◆ **Problem**
From the line holding "Q: How does S54->E fare?" through the line holding "E104->Y near target V61, R62, M63 and V64." below, write out every line exactly; include both of those lines and drop the pictures.

^^^^^^^^^^^^^^^^

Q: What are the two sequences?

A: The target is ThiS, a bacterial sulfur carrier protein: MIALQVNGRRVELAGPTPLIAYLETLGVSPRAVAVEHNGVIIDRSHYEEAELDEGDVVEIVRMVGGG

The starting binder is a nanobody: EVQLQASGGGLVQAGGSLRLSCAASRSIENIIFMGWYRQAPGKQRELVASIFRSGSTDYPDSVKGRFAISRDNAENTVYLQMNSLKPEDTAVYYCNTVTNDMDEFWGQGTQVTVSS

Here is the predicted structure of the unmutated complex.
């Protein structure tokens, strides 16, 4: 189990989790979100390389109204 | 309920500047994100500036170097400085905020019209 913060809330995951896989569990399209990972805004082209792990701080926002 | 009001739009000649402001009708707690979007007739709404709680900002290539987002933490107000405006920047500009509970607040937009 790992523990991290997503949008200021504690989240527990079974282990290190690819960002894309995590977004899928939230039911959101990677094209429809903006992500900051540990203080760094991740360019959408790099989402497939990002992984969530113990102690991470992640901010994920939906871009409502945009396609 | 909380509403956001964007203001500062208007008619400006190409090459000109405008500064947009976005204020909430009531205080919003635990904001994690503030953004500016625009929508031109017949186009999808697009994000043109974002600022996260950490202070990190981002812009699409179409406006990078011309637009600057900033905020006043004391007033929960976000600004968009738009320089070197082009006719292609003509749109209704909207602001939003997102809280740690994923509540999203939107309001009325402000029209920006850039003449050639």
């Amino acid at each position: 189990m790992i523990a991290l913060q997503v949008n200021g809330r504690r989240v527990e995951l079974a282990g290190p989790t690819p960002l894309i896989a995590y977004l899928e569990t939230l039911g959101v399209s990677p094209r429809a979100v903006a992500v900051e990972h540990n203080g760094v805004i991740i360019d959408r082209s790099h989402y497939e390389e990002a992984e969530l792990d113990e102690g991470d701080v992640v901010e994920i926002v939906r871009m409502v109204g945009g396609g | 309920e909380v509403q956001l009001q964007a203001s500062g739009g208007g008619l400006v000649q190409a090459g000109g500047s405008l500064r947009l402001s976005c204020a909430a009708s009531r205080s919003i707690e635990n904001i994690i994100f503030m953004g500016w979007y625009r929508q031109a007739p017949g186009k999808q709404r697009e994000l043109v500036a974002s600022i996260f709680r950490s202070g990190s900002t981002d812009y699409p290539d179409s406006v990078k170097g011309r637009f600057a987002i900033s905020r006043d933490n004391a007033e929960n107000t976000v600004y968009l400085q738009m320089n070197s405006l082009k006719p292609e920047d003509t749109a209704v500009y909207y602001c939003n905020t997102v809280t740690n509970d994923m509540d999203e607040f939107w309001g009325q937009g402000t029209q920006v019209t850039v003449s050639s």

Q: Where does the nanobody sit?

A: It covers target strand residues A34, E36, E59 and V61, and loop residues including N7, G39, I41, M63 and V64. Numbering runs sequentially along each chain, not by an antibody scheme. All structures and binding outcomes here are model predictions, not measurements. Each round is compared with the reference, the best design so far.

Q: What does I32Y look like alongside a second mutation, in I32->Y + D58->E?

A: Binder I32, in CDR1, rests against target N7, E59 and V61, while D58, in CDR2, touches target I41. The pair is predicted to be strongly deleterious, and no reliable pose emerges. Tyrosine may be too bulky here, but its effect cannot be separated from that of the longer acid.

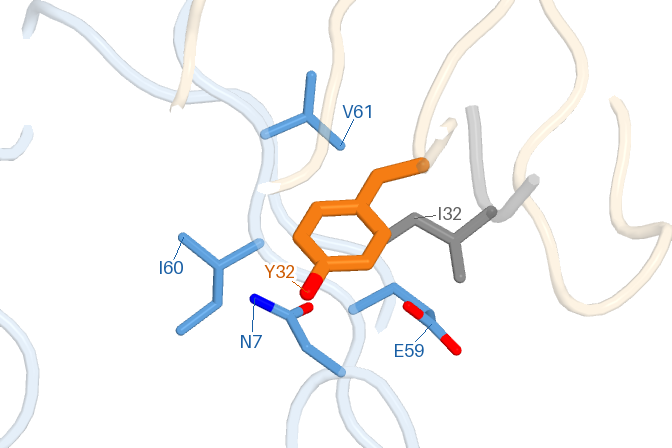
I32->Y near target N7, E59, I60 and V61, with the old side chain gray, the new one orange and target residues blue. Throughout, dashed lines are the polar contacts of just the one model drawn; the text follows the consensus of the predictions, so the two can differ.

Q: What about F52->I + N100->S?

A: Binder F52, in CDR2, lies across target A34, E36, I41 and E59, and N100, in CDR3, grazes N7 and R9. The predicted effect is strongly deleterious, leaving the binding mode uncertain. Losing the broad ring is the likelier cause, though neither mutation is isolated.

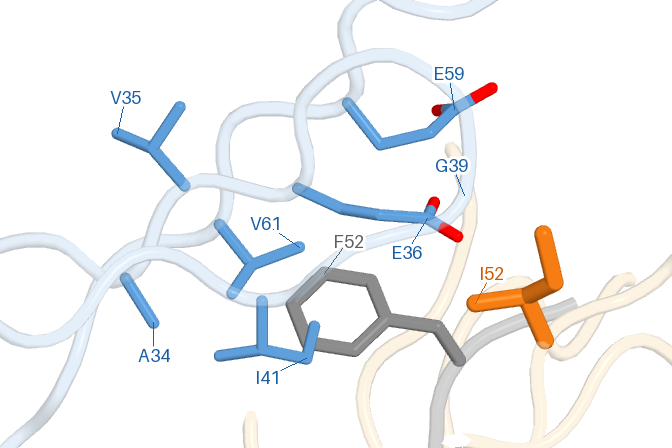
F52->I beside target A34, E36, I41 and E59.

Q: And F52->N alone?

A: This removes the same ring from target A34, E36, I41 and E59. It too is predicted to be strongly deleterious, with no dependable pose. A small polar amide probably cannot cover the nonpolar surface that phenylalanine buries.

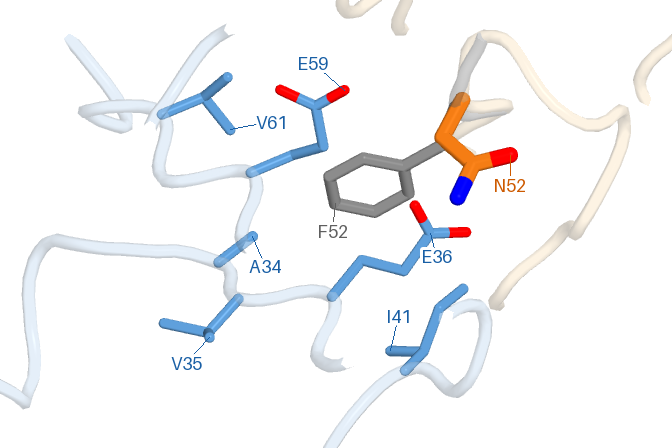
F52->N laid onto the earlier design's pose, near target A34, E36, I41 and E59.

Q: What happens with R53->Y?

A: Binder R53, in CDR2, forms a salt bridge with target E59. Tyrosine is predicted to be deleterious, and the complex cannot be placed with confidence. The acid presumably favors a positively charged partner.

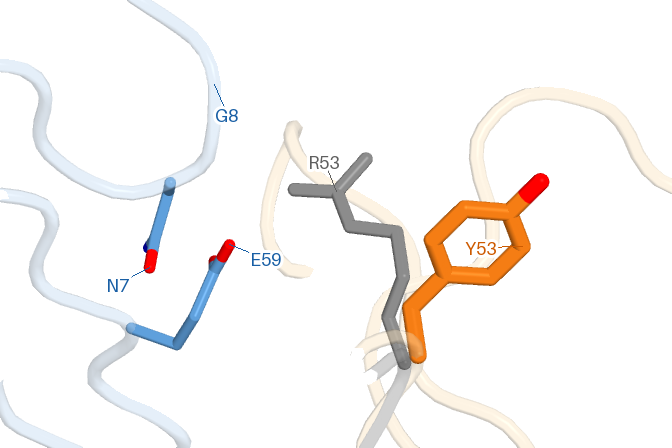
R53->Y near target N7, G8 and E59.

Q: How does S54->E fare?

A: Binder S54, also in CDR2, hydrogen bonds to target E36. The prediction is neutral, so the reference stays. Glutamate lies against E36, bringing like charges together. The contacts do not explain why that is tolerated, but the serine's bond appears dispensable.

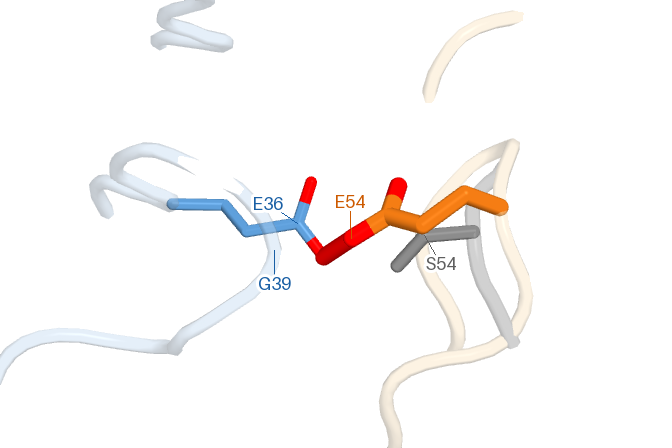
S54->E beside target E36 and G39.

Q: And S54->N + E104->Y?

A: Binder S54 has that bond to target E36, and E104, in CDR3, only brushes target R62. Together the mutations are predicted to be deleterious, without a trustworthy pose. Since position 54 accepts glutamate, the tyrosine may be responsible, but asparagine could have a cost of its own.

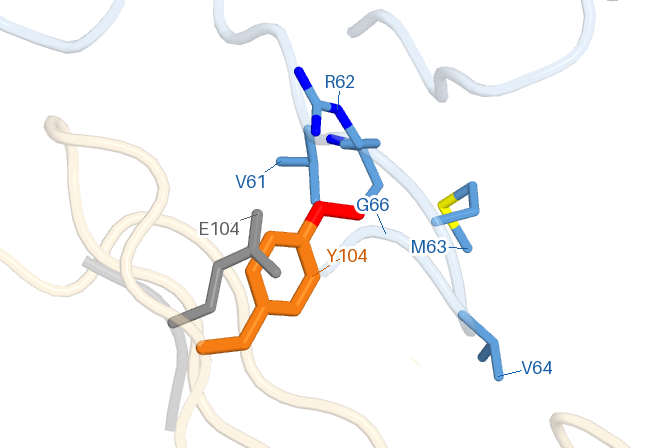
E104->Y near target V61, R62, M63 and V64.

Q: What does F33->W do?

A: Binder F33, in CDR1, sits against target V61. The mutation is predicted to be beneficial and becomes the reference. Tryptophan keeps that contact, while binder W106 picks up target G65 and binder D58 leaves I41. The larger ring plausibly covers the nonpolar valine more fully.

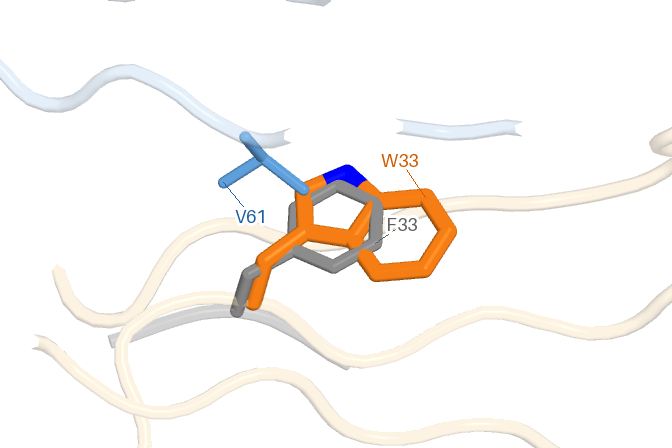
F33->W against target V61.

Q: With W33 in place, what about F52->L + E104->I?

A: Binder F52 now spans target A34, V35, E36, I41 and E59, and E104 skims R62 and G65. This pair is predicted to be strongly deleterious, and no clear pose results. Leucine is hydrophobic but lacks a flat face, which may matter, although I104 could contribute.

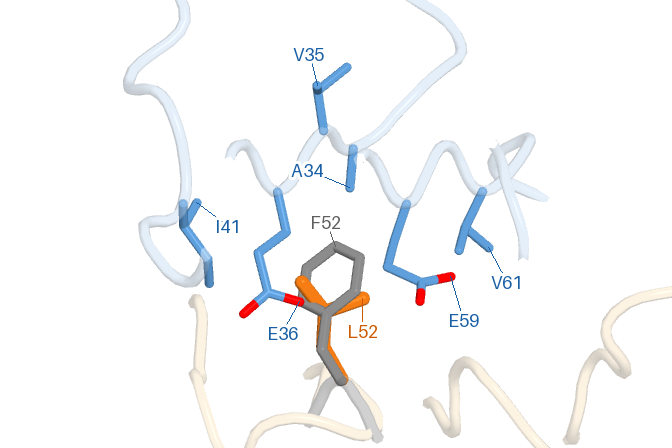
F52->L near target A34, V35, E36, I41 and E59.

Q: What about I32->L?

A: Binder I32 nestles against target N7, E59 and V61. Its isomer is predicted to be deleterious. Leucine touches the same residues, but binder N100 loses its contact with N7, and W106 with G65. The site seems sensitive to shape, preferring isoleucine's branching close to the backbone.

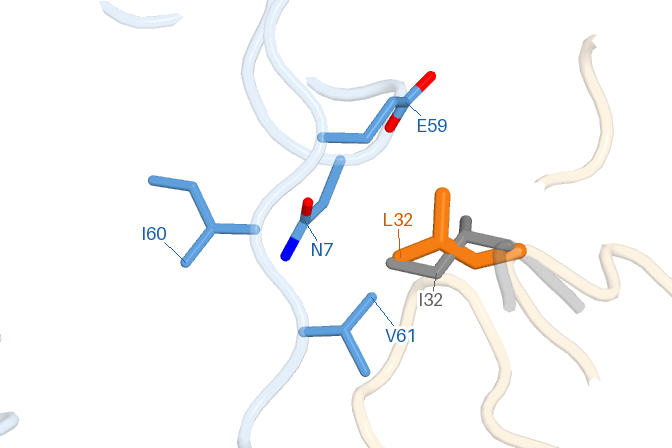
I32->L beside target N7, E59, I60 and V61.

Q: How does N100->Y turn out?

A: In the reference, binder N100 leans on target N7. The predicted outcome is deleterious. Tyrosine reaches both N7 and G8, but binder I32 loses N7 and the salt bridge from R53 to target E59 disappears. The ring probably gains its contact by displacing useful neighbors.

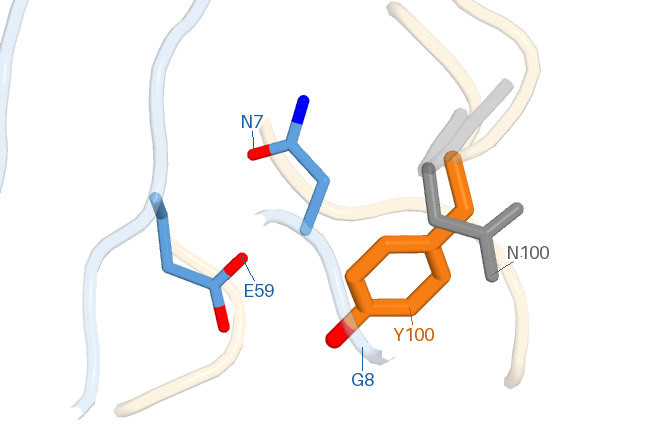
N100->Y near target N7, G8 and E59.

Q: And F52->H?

^^^^^^^^^^^^^^^^

◆ **Written response**
Q: How does S54->E fare?

A: Binder S54, also in CDR2, hydrogen bonds to target E36. The prediction is neutral, so the reference stays. Glutamate lies against E36, bringing like charges together. The contacts do not explain why that is tolerated, but the serine's bond appears dispensable.

S54->E beside target E36 and G39.

Q: And S54->N + E104->Y?

A: Binder S54 has that bond to target E36, and E104, in CDR3, only brushes target R62. Together the mutations are predicted to be deleterious, without a trustworthy pose. Since position 54 accepts glutamate, the tyrosine may be responsible, but asparagine could have a cost of its own.

E104->Y near target V61, R62, M63 and V64.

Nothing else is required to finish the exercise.